Return the following from the records below: each line, word for word, starting with the line that contains "# Reshaping a" and going on through the line that contains "The binder covered a patch", with nothing outside that range.

• • • • • • •

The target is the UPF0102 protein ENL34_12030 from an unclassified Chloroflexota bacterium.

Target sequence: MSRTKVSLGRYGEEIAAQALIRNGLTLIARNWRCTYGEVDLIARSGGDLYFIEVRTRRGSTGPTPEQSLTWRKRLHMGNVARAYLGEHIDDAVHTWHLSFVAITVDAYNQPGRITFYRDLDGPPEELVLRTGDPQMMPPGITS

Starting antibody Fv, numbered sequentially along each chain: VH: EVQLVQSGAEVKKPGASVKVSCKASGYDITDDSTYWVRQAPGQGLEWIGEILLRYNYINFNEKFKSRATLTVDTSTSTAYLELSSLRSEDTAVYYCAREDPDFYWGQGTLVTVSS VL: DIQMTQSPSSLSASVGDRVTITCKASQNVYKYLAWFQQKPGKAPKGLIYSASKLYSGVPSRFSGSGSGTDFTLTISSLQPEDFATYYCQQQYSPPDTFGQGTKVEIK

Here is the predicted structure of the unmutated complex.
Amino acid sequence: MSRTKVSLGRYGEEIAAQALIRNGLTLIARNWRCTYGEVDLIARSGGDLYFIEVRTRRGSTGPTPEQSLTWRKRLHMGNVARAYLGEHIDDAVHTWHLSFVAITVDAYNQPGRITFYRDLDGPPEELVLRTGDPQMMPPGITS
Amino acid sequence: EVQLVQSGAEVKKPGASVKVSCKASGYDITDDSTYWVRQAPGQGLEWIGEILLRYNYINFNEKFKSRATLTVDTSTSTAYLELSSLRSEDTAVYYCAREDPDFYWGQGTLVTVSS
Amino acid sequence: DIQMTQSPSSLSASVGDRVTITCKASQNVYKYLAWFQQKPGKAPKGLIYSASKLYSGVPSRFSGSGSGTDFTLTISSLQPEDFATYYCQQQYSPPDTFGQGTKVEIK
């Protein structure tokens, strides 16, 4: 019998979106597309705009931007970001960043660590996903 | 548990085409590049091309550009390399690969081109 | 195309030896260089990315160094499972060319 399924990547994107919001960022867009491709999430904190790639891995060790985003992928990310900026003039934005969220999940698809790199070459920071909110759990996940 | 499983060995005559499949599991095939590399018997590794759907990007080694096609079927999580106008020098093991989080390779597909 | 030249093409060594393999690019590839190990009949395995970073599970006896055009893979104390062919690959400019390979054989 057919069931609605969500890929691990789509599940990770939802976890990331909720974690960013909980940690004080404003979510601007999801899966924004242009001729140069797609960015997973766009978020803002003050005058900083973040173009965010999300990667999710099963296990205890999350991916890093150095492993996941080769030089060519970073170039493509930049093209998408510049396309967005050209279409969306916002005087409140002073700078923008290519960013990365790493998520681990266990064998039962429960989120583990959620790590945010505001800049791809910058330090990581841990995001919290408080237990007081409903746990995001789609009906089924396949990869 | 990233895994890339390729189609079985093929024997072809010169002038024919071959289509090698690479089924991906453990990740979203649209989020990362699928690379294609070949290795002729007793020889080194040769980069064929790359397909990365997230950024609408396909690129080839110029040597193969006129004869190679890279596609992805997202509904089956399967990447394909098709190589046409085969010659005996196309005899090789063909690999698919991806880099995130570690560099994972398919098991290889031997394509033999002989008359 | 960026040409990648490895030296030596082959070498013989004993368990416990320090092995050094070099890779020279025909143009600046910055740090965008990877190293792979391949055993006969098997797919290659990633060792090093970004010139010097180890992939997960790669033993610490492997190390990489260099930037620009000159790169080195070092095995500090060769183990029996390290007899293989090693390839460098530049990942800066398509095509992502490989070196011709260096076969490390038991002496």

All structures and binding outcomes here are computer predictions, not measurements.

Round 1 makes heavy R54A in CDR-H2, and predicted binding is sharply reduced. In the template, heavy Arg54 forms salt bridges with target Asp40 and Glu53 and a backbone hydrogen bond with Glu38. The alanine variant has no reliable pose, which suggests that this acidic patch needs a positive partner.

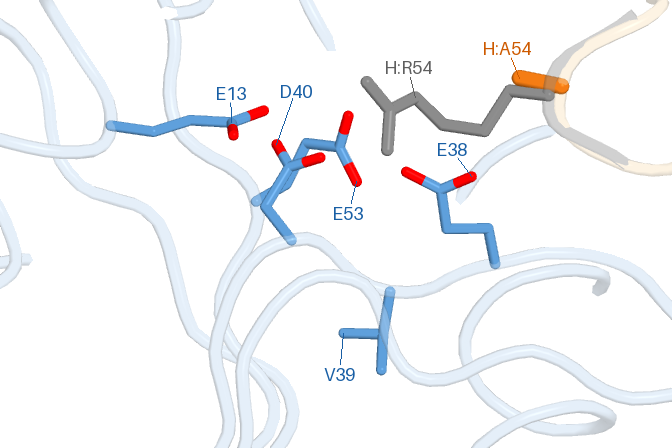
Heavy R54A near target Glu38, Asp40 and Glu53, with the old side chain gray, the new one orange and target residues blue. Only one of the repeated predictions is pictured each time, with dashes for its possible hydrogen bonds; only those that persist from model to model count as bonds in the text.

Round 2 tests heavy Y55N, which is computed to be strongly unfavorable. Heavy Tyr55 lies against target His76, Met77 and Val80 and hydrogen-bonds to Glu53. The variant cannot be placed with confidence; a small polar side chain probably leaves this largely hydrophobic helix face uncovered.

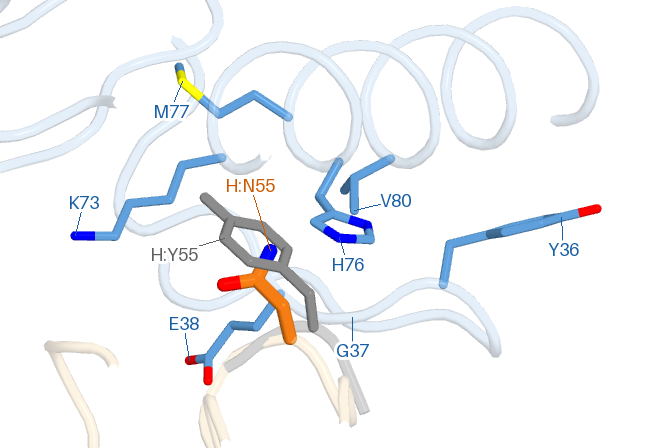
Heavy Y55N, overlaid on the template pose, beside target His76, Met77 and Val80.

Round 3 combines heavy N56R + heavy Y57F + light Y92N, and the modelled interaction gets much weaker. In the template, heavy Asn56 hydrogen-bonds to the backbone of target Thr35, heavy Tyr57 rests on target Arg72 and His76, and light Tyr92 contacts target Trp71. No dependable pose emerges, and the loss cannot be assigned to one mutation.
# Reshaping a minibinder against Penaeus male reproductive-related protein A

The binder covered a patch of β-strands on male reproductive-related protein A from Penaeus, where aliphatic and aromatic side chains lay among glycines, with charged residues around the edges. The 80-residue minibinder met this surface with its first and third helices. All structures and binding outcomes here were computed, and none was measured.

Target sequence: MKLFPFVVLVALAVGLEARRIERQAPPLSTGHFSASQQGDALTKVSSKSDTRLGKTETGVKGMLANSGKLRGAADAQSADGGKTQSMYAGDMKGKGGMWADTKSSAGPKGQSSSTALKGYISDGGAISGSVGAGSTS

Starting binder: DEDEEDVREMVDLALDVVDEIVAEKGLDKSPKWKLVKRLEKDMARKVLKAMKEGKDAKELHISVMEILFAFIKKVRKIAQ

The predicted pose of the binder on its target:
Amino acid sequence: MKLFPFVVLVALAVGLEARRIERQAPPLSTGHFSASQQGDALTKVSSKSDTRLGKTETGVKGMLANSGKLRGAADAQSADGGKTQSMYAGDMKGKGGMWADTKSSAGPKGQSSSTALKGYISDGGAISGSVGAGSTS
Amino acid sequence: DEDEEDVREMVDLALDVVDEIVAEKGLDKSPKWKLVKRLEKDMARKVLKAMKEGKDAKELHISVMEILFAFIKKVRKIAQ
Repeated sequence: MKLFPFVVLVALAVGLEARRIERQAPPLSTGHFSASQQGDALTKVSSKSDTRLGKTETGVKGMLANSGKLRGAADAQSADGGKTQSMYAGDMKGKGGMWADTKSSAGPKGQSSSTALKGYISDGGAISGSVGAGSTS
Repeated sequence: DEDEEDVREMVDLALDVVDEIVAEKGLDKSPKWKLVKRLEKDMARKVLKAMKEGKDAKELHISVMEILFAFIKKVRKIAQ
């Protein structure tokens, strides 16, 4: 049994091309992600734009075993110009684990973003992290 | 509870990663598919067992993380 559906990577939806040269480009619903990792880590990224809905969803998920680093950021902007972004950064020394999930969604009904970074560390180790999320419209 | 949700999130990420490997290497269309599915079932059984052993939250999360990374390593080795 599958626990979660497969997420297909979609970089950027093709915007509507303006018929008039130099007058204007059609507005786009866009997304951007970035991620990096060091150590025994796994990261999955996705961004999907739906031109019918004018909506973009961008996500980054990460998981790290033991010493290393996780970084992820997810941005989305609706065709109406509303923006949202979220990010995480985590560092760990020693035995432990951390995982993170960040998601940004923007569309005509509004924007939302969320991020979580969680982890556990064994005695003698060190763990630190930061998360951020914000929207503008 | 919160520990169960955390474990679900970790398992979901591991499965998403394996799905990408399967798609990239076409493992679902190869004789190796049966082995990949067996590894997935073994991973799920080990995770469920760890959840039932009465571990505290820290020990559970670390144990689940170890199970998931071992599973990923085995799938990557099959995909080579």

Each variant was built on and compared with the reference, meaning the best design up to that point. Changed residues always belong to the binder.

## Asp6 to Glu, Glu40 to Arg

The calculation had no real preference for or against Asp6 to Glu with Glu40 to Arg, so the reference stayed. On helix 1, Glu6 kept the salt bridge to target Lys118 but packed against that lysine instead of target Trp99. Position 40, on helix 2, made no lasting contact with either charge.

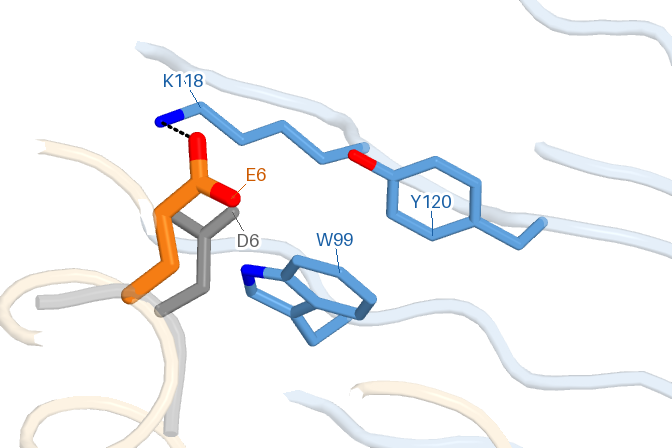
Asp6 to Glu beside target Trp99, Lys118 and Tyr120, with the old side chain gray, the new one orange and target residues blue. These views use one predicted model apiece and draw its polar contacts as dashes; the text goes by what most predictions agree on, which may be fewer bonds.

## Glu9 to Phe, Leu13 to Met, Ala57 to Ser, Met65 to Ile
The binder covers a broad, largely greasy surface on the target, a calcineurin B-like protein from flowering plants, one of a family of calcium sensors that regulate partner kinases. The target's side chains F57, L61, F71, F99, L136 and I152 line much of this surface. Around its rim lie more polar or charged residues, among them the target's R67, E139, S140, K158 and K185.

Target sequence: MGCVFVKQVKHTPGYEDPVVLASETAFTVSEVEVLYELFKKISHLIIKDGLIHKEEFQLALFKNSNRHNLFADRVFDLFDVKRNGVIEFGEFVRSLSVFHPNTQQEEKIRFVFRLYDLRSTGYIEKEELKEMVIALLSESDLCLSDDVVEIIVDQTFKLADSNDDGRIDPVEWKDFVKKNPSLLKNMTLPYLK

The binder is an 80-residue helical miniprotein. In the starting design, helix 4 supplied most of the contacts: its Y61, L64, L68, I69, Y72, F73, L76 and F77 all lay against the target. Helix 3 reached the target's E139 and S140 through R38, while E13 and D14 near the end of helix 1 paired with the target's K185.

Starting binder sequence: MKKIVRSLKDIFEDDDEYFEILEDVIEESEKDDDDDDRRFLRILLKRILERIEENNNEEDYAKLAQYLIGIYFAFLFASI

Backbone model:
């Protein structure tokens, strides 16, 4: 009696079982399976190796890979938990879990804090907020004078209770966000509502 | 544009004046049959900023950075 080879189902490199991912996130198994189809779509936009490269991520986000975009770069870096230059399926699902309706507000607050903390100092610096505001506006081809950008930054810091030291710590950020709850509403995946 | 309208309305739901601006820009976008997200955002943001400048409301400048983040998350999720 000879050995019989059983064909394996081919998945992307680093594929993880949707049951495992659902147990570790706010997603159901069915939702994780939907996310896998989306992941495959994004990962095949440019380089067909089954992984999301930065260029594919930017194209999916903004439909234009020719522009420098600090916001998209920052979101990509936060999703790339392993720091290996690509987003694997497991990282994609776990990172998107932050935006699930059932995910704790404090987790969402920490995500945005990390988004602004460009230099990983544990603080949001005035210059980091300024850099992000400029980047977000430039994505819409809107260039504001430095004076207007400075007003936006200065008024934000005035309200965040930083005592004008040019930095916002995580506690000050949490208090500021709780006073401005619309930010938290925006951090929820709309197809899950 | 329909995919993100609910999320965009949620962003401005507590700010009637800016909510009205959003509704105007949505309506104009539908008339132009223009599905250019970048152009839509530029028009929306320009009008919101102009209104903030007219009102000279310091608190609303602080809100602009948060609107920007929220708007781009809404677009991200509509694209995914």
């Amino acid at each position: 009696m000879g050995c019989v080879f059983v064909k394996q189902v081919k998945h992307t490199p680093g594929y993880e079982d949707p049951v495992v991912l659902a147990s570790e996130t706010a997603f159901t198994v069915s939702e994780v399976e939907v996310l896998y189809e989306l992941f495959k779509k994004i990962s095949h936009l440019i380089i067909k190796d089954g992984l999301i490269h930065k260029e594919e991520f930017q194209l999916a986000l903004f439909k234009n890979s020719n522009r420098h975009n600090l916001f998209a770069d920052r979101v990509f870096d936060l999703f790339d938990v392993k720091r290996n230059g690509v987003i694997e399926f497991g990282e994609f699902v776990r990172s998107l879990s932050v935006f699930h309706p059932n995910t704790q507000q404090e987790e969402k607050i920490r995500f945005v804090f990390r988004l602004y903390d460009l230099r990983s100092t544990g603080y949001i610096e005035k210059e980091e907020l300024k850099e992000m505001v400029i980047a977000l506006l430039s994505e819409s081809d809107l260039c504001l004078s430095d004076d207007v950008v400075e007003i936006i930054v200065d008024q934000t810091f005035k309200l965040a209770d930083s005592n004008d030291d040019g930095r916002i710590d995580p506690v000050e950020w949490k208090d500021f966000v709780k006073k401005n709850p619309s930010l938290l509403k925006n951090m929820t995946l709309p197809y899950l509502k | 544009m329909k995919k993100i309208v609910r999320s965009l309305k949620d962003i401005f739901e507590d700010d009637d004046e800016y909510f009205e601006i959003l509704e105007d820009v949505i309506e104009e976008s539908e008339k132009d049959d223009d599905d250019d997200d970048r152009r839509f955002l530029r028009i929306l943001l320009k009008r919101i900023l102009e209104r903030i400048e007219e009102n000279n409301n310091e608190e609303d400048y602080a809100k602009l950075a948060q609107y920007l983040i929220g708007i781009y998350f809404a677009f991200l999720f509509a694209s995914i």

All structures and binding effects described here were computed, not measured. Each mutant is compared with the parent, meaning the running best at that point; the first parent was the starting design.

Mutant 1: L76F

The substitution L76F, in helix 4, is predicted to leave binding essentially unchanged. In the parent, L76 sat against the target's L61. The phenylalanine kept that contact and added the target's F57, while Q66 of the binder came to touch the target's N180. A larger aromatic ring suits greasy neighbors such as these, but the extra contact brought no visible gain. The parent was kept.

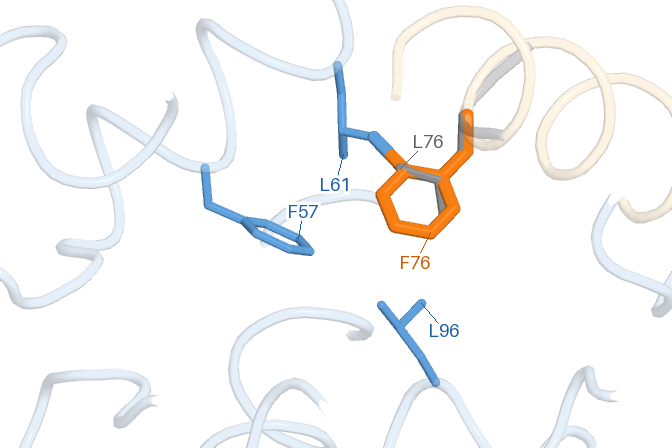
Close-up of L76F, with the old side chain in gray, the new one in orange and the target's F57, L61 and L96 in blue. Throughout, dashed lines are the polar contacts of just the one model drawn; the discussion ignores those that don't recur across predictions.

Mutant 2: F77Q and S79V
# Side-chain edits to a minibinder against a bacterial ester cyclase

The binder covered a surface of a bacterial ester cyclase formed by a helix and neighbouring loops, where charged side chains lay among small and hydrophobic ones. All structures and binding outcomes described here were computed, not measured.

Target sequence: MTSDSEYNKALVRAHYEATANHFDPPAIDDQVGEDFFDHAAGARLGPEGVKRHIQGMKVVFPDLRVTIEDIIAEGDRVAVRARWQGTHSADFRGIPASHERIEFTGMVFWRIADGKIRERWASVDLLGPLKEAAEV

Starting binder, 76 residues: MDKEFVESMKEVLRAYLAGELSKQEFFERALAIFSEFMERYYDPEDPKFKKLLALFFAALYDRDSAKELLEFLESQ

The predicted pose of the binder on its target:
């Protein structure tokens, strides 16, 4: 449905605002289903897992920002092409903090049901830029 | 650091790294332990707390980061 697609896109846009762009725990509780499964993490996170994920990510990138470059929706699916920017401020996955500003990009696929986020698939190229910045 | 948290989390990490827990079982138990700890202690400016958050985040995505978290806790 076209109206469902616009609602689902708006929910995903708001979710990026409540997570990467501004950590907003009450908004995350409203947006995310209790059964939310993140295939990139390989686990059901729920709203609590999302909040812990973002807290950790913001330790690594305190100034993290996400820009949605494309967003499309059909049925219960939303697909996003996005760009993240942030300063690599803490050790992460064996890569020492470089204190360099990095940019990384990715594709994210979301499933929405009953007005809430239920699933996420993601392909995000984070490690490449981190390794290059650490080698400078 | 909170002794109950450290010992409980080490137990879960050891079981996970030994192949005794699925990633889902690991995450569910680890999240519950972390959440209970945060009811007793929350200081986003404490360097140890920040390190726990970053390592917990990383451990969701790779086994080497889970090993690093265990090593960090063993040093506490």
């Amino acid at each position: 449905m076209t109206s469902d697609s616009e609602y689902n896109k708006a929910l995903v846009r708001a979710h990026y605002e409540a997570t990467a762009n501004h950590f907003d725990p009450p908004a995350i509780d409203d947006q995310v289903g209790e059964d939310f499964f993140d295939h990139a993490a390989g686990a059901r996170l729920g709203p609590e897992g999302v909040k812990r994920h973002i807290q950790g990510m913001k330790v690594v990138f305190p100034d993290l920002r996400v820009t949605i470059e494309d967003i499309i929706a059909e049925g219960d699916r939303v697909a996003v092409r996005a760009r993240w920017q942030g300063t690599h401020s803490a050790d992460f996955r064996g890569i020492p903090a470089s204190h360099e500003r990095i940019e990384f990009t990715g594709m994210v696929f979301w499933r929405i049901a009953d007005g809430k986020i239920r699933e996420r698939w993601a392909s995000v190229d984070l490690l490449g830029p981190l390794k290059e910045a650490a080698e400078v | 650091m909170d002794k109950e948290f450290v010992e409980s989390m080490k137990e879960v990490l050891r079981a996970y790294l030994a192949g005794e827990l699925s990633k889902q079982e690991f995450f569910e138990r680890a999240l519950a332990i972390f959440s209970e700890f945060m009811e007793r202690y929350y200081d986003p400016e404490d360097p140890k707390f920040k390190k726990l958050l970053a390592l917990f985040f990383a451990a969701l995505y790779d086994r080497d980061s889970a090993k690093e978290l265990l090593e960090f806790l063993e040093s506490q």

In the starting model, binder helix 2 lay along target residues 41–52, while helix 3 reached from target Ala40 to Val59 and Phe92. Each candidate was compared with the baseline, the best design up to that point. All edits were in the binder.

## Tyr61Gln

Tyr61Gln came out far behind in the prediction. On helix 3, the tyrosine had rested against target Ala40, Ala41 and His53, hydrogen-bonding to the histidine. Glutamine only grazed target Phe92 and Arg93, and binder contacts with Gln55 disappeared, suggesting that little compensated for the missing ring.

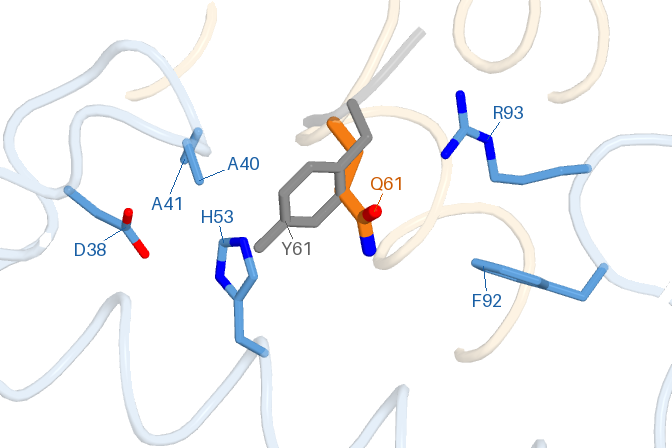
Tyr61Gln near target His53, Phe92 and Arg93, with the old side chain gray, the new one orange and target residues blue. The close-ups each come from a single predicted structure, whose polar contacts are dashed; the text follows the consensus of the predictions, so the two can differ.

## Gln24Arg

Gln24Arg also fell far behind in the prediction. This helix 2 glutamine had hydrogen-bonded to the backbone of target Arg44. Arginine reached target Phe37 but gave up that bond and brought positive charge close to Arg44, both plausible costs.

• • • • • • •

** FINISHED EXERCISE **
# Reshaping a minibinder against Penaeus male reproductive-related protein A

The binder covered a patch of β-strands on male reproductive-related protein A from Penaeus, where aliphatic and aromatic side chains lay among glycines, with charged residues around the edges. The 80-residue minibinder met this surface with its first and third helices. All structures and binding outcomes here were computed, and none was measured.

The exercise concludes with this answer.